Я спрашиваю об этом, потому что когда-то один юный французский историк, имя которого не имеет значения, спросил меня — во время публичной дискуссии относительно польского мессианства, — знаю ли я, как в нормальных странах поступают с субъектами, утверждающими, что они — Христос. Я ему ответил, что их запирают в maisons de faus[6], но как бы он поступил с целым народом, который так считает? Он на это бесцеремонно ответил: «Помещение должно быть достаточно больших размеров». Вы тоже думаете, что эта жертвенная философия вполне подходит для того, чтобы нас, поляков, запихали в психушки? Или полагаете, что мы уже прошли курс лечения?


— Вы преувеличиваете, и француз преувеличивает. Вполне достаточно maisons de faus совершенно стандартных размеров. Либо нескольких таких мезонов. Небольшой, но охватывающей широкую территорию сети. Ибо в жертвенное мессианство и убежденность в собственной избранности верует исчезающе малая часть польского народа. Большая же — то есть разумная, а поэтому не нуждающаяся в психушках часть народа — давным-давно осознала, что никакие мы не мессии, никакие не винкельриды[7] — да что там, мы не можем даже прикидываться павлинами и попугаями, будучи явно недостаточно пестрыми и интересными. Все здравомыслящие люди уже поняли, что в дере вне, именуемой Европа, мы расположены за овином. А наше мессианство, наш винкельридизм — и того дальше, а именно за той будочкой с вырезанным в дверце сердечком, которая за овином стоит. И, кстати, хорошо, что стоит именно там, ибо там ей и место.


— Но всякий раз, когда начинается какая-нибудь война или оккупация, они тут же возвращаются и находят сторонников. Впрочем, Бог с ними, нас ведь с вами вообще-то интересовала сама война как таковая. Почему, собственно, вы показываете ее как четко действующий механизм, если ее второе, гротескное, лицо вам так же прекрасно известно?

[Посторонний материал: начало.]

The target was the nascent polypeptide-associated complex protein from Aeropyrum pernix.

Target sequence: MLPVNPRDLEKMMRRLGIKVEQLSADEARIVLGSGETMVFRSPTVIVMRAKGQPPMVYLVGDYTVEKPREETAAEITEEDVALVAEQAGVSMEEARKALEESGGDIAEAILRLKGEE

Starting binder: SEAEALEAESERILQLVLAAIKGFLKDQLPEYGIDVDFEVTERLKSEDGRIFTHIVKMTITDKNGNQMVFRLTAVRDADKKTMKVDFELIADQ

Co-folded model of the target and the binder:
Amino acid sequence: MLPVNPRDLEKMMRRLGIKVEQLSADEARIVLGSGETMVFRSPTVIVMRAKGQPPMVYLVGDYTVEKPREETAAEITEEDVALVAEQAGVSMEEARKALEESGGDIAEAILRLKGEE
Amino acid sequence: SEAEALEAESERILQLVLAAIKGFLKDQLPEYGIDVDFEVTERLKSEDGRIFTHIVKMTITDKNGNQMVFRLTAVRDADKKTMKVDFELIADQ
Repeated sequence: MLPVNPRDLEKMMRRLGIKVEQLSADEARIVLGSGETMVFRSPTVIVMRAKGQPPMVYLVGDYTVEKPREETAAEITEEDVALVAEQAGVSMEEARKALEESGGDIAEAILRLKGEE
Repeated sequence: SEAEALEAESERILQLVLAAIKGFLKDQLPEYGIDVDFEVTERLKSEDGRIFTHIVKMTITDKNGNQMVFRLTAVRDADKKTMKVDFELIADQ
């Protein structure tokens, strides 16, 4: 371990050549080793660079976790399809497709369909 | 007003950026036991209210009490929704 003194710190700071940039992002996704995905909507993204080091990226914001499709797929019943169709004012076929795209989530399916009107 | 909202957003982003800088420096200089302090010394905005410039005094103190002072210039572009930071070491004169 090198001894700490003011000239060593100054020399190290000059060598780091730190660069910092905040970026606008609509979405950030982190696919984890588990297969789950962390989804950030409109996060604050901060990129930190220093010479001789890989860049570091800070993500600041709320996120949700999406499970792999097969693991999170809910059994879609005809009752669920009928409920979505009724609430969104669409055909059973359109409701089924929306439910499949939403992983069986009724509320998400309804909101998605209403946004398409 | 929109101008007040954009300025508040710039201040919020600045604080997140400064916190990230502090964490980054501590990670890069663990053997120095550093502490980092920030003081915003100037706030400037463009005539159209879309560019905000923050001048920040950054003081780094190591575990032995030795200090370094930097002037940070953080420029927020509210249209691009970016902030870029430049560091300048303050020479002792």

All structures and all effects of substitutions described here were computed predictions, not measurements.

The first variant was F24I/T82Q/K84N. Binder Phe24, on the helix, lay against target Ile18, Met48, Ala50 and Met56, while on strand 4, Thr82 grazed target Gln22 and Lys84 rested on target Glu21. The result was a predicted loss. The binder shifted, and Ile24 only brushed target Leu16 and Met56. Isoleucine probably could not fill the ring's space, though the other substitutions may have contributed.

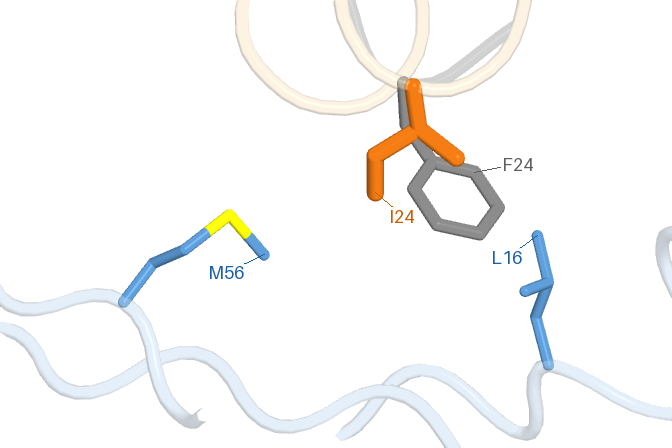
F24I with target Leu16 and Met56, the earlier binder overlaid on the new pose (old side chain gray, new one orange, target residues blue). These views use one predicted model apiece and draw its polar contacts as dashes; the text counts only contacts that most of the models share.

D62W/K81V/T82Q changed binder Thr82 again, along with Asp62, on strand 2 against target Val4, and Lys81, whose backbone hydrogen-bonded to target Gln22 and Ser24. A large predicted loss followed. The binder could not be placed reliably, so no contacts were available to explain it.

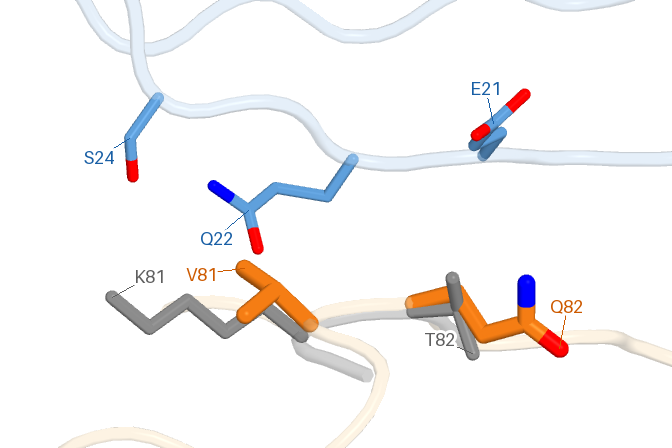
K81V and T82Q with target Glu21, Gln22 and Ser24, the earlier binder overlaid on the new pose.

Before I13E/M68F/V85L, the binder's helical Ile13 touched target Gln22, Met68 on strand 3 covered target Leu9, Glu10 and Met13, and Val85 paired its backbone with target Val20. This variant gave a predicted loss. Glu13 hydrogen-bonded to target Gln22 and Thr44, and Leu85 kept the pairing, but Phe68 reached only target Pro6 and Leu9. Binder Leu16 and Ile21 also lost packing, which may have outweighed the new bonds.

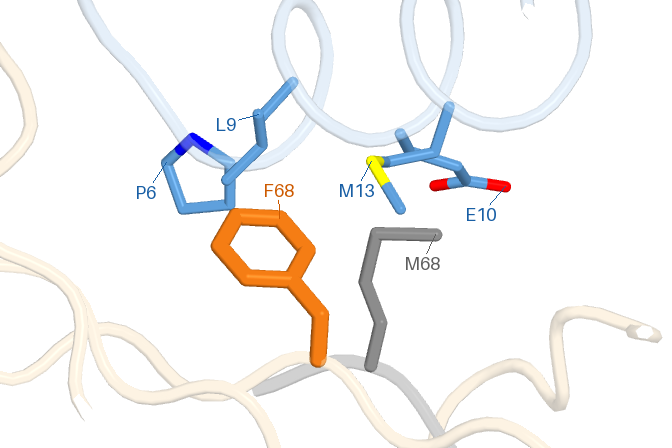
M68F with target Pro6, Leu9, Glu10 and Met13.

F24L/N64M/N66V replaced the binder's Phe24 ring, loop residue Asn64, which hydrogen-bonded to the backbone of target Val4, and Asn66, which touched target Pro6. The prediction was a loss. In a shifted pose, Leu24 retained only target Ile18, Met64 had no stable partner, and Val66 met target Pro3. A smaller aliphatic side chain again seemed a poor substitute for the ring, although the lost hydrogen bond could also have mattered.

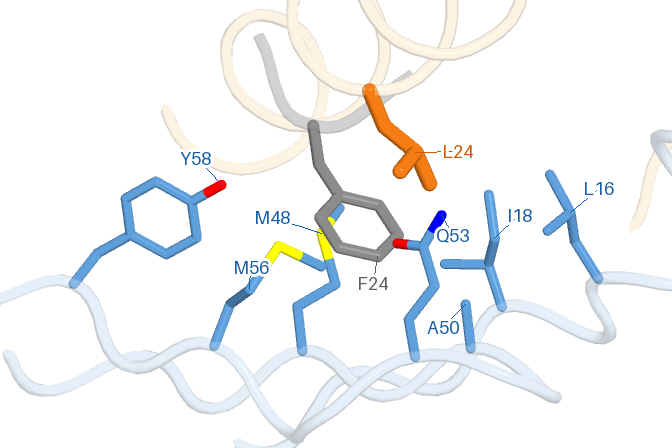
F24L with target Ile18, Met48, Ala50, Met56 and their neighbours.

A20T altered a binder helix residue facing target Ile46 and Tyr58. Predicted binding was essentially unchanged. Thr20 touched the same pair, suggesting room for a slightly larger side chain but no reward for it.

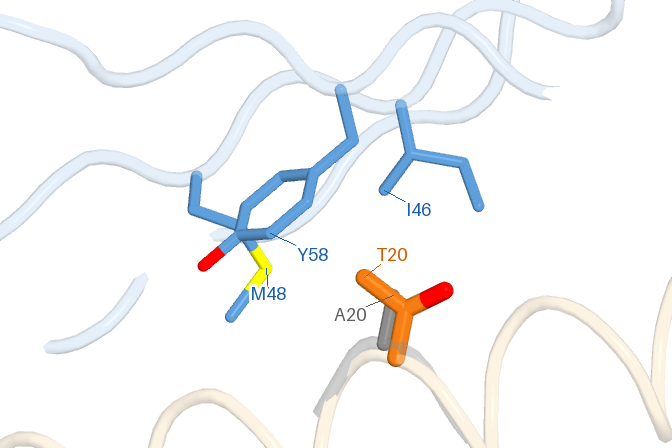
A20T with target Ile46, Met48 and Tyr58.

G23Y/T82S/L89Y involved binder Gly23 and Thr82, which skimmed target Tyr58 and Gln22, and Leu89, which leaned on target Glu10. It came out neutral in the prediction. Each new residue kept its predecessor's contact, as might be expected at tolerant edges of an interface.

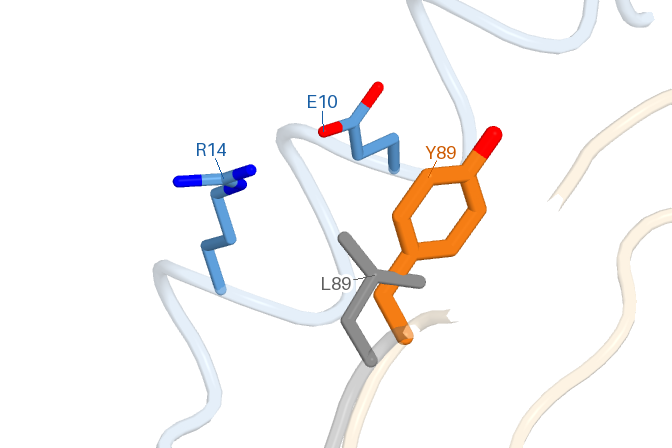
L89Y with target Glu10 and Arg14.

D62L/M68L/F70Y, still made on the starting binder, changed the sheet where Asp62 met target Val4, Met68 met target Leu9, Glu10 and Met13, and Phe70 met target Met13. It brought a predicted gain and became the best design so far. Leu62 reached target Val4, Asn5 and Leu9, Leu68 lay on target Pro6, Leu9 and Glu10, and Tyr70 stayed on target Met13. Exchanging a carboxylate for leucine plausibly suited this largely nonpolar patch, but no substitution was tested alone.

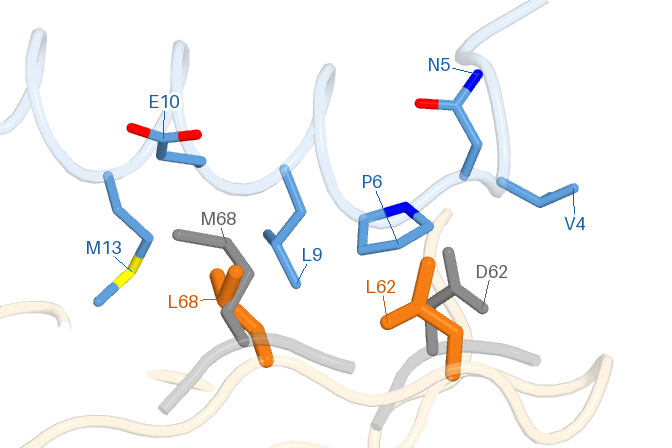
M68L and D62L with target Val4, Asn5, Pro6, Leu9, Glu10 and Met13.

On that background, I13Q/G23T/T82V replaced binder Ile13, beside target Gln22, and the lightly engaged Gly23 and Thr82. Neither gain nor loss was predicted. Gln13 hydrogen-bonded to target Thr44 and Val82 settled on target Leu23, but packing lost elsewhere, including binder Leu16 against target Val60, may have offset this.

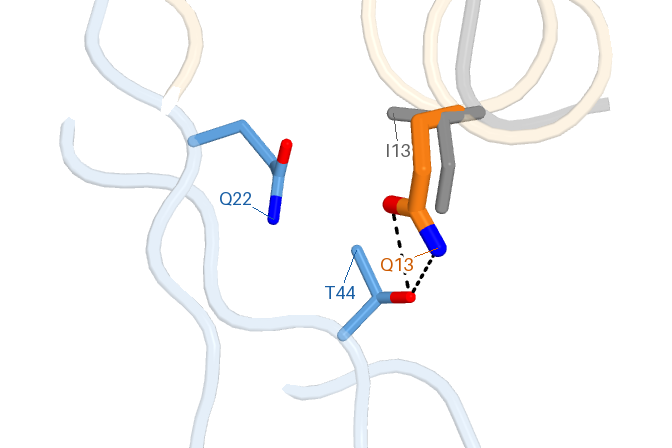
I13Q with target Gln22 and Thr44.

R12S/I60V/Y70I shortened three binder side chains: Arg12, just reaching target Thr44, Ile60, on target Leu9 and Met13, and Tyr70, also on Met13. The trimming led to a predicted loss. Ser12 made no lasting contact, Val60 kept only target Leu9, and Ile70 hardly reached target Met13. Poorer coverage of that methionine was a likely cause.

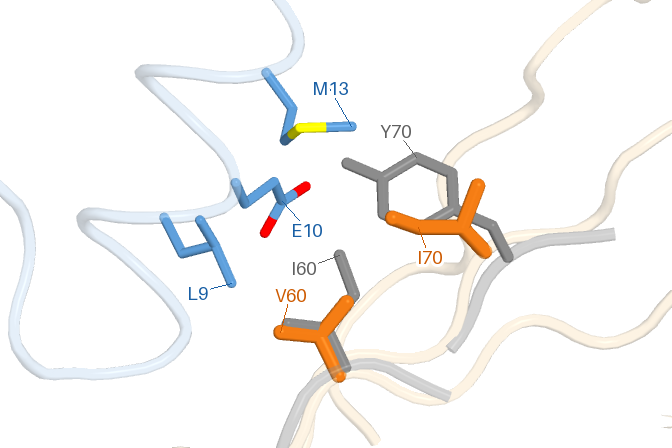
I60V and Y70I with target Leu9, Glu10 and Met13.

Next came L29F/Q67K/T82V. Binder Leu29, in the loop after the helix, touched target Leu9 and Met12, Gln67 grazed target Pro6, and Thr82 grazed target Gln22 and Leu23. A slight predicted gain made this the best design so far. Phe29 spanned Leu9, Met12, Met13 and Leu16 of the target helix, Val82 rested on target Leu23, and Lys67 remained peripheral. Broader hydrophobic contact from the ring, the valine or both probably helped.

— Потому что первая модель больше подходила к рассказываемой мною истории. Война должна быть страшной именно из-за своей уничтожительной четкости. Впрочем, это не изображение войны, особо прочно засевшее в моей психике, просто оно лучше подходило к созданной мною фабуле — меньше эмоций, больше стратегии и техники. Если б для изображения военных действий я выбрал гротеск, это выглядело бы так, словно я описываю гильотину, которую время от времени заедает, что полностью лишило бы это грозное устройство той демоничности, которая была мне в определенной степени необходима. Так — по крайней мере сегодня, с некоторой дистанции — я могу обосновать свой выбор. Однако сказанное не означает, что в моей прозе нельзя найти гротескных акцентов — например, в ней появляются бездарные командиры, теряющие время на беготню по лесам в поисках партизан, вместо того чтобы двигать вперед линию фронта.